As atuações também merecem destaque, principalmente com Min-Sik Choi no papel de Oh Dae-Su. É possível sentir profundamente a insanidade que toma conta e corrói o protagonista de Oldboy, tanto quando ele procura sua vingança quanto quando ele presencia as proporções tomadas por um ato seu da adolescência aparentemente inofensivo. E um fato interessante é que a cena do polvo foi real. Ele comeu quatro polvos – e sendo budista, fez uma oração para cada um deles – para que a chocante cena fosse realizada. Porém comer polvos vivos é algo normal no leste asiático. Mas não importa, Min-Sik Choi ganhou meu eterno respeito só por essa cena!

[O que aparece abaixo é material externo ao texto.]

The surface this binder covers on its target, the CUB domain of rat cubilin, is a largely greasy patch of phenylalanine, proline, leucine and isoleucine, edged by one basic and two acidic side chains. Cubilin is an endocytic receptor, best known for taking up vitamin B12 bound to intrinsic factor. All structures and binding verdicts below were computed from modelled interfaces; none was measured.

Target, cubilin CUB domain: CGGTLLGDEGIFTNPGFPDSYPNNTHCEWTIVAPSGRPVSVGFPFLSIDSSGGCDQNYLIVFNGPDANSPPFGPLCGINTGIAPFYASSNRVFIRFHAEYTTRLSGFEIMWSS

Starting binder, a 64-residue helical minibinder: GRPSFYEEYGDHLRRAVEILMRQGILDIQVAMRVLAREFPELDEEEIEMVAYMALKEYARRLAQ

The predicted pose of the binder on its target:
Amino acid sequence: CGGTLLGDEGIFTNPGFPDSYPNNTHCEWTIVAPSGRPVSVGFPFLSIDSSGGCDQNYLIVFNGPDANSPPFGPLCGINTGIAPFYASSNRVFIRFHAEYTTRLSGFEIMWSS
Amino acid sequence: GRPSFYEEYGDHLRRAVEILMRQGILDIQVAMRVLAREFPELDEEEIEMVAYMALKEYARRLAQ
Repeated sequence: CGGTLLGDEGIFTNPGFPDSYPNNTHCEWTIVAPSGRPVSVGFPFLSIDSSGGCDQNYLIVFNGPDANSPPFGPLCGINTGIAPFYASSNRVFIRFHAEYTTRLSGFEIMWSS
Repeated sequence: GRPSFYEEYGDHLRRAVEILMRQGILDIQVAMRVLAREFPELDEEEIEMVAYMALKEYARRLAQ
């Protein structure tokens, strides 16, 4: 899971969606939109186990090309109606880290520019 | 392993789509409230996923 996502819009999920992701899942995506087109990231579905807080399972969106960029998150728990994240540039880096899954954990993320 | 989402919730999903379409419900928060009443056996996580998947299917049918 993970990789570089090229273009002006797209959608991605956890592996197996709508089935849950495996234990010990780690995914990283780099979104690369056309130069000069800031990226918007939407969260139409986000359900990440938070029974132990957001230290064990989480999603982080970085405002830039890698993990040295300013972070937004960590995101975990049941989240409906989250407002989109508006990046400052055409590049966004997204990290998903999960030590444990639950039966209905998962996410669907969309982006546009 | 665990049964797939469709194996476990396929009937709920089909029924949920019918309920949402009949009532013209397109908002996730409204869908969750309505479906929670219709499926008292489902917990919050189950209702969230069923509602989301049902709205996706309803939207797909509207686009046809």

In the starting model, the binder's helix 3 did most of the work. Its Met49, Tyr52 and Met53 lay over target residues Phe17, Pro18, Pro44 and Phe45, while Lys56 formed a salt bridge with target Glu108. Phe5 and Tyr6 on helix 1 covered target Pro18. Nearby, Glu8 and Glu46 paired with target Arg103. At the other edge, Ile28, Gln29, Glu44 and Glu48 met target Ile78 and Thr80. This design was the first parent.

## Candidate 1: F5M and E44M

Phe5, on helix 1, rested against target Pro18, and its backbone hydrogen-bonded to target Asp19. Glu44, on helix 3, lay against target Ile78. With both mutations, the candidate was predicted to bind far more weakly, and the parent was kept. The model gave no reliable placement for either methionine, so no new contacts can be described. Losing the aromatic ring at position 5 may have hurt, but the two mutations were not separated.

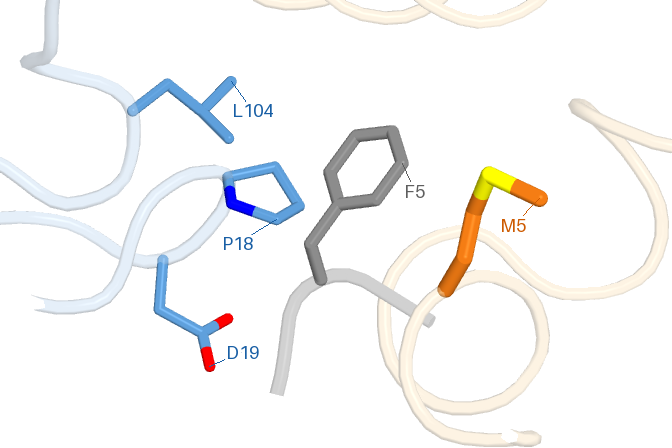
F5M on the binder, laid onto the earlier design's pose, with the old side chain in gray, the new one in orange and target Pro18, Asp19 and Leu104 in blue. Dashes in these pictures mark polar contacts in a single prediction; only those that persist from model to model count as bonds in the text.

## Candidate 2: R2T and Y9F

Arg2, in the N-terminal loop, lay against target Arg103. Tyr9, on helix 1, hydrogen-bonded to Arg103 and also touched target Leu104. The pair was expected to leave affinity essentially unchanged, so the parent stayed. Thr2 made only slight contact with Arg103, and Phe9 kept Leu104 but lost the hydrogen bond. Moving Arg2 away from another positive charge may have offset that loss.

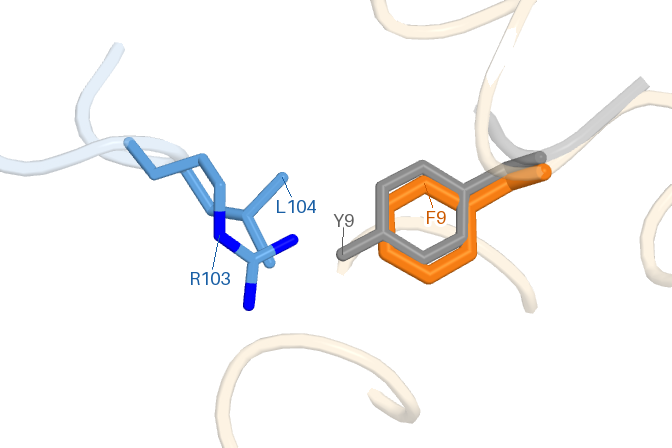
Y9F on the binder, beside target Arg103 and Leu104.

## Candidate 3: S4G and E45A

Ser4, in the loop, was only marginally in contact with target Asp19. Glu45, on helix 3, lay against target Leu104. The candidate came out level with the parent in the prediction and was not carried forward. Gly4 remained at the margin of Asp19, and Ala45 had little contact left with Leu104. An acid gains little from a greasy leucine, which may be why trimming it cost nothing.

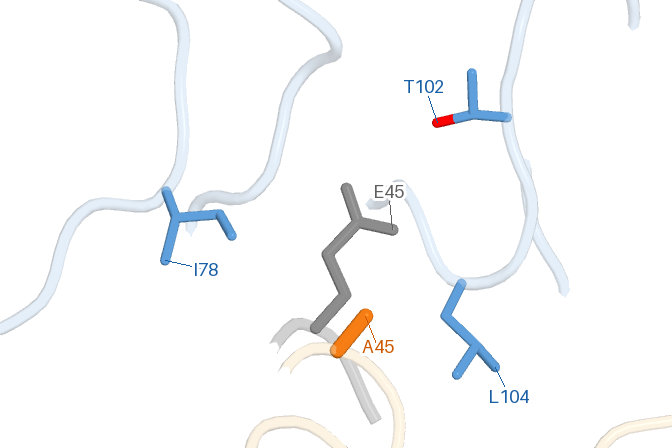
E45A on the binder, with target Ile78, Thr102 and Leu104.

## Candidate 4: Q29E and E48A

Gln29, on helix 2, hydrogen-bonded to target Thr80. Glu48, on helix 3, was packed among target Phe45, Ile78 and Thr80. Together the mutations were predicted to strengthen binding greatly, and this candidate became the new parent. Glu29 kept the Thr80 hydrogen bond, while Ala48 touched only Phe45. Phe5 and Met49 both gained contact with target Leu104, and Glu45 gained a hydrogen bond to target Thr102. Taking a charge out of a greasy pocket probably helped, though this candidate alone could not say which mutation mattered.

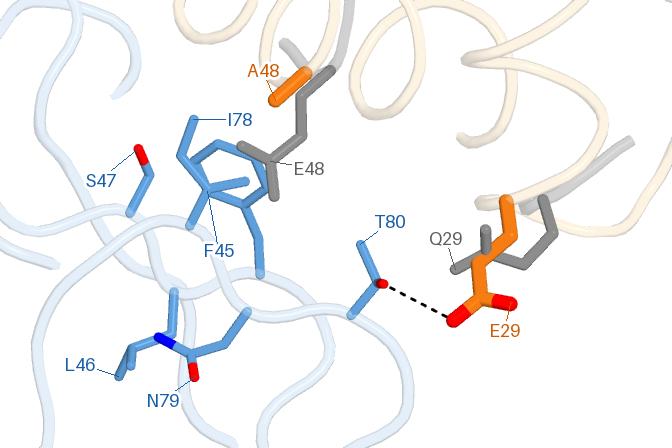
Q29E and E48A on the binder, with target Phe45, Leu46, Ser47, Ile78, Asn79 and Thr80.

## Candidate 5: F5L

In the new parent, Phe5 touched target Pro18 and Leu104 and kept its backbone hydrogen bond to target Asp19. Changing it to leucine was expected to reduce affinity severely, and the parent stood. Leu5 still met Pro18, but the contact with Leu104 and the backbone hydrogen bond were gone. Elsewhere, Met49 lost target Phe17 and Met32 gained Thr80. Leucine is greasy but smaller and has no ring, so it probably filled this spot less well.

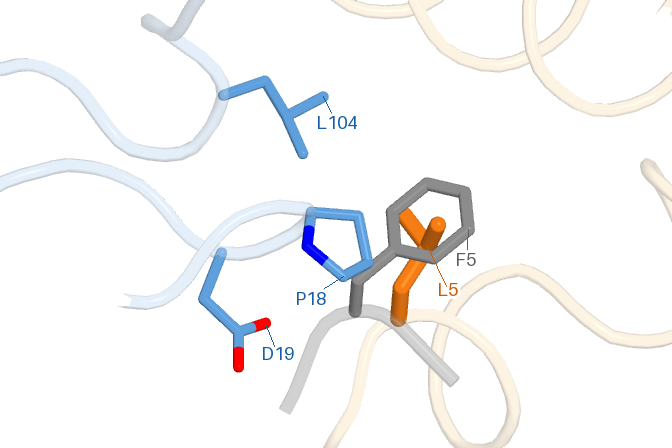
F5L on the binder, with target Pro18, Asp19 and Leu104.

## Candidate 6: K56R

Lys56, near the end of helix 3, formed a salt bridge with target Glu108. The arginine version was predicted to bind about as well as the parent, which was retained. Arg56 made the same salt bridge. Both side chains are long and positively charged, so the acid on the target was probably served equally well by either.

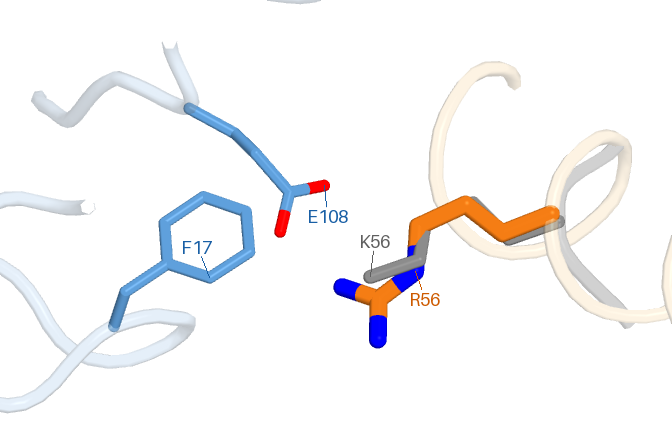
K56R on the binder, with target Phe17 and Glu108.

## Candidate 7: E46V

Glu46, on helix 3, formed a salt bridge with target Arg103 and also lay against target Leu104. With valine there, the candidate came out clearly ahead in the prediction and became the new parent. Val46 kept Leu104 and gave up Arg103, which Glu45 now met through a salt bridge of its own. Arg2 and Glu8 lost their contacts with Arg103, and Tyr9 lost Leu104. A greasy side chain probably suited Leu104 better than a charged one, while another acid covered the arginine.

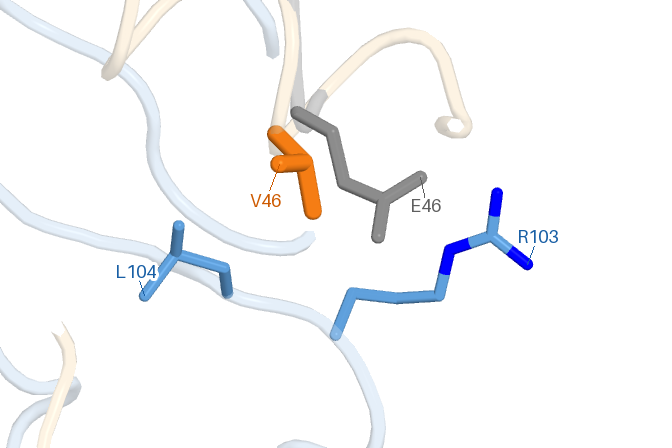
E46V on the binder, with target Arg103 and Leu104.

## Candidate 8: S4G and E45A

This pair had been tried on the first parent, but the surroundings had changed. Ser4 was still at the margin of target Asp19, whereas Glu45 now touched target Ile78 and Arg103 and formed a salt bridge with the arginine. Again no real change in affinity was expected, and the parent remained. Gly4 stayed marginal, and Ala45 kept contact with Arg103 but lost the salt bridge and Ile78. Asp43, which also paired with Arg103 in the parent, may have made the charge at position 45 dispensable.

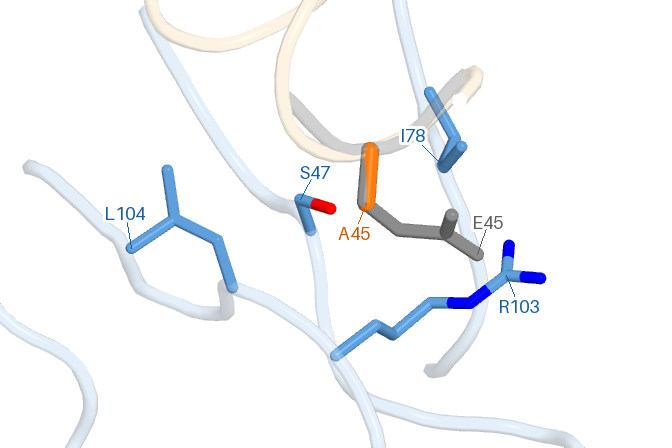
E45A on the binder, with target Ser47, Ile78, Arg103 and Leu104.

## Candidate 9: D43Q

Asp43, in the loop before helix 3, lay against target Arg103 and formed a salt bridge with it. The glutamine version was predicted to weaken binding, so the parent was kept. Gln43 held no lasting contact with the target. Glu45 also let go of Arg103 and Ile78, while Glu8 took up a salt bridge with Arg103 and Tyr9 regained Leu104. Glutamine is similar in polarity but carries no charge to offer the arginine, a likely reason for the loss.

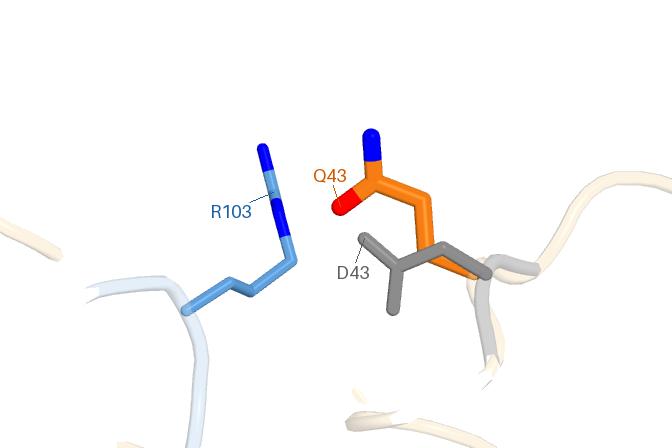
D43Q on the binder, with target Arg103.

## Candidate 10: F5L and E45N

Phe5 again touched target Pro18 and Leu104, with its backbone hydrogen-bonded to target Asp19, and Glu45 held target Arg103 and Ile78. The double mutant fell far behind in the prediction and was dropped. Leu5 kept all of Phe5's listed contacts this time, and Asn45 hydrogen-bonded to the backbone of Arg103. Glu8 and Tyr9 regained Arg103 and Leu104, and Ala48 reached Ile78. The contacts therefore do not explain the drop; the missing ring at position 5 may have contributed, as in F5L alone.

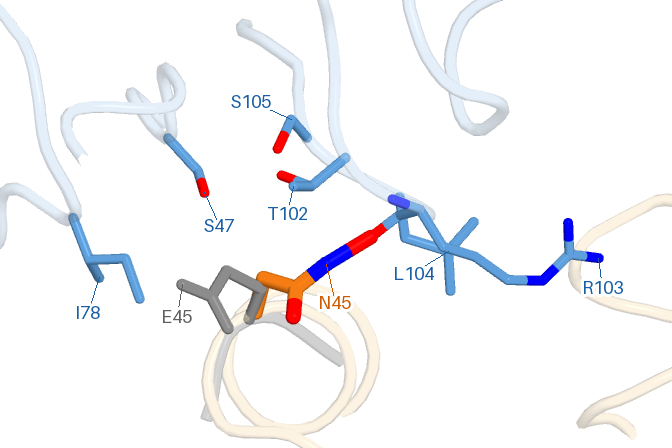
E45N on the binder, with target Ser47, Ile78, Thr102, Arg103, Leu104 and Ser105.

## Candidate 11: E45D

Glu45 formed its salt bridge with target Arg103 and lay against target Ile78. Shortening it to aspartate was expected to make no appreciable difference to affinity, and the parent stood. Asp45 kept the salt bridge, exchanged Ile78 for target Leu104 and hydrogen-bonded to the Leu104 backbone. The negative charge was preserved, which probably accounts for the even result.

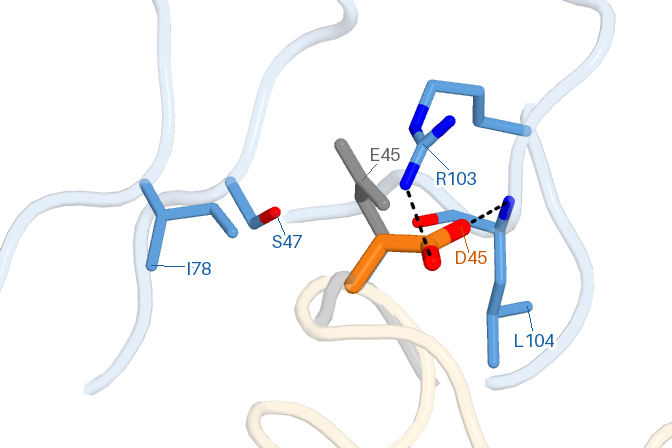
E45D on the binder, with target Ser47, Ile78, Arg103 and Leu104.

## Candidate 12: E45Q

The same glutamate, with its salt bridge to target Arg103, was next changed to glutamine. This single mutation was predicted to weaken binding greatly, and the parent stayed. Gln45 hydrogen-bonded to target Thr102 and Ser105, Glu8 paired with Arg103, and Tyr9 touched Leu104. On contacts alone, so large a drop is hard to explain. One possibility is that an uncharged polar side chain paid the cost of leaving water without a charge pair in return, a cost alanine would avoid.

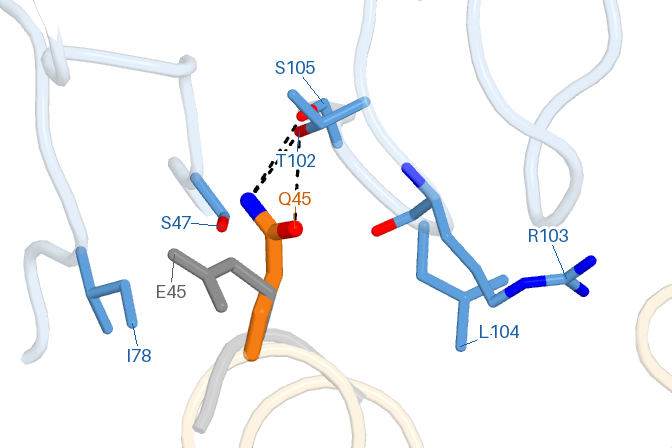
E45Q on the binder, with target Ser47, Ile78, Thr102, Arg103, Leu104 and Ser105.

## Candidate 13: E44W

Oldboy é um filme que não termina quando os créditos aparecem. E digo isso não por se tratar de alguma cena escondida como virou moda nos filmes atuais de super-heróis. O trabalho fantástico do diretor Chan-Wook Park deixa o espectador sedento por mais, faz com que este busque outros pontos de vista sobre tudo que acabou de presenciar. Filmes assim devem ser vistos diversas vezes e em todas as novas apreciações pode ter certeza que novas surpresas serão notadas. Assistir Oldboy é dar diversos nós na mente.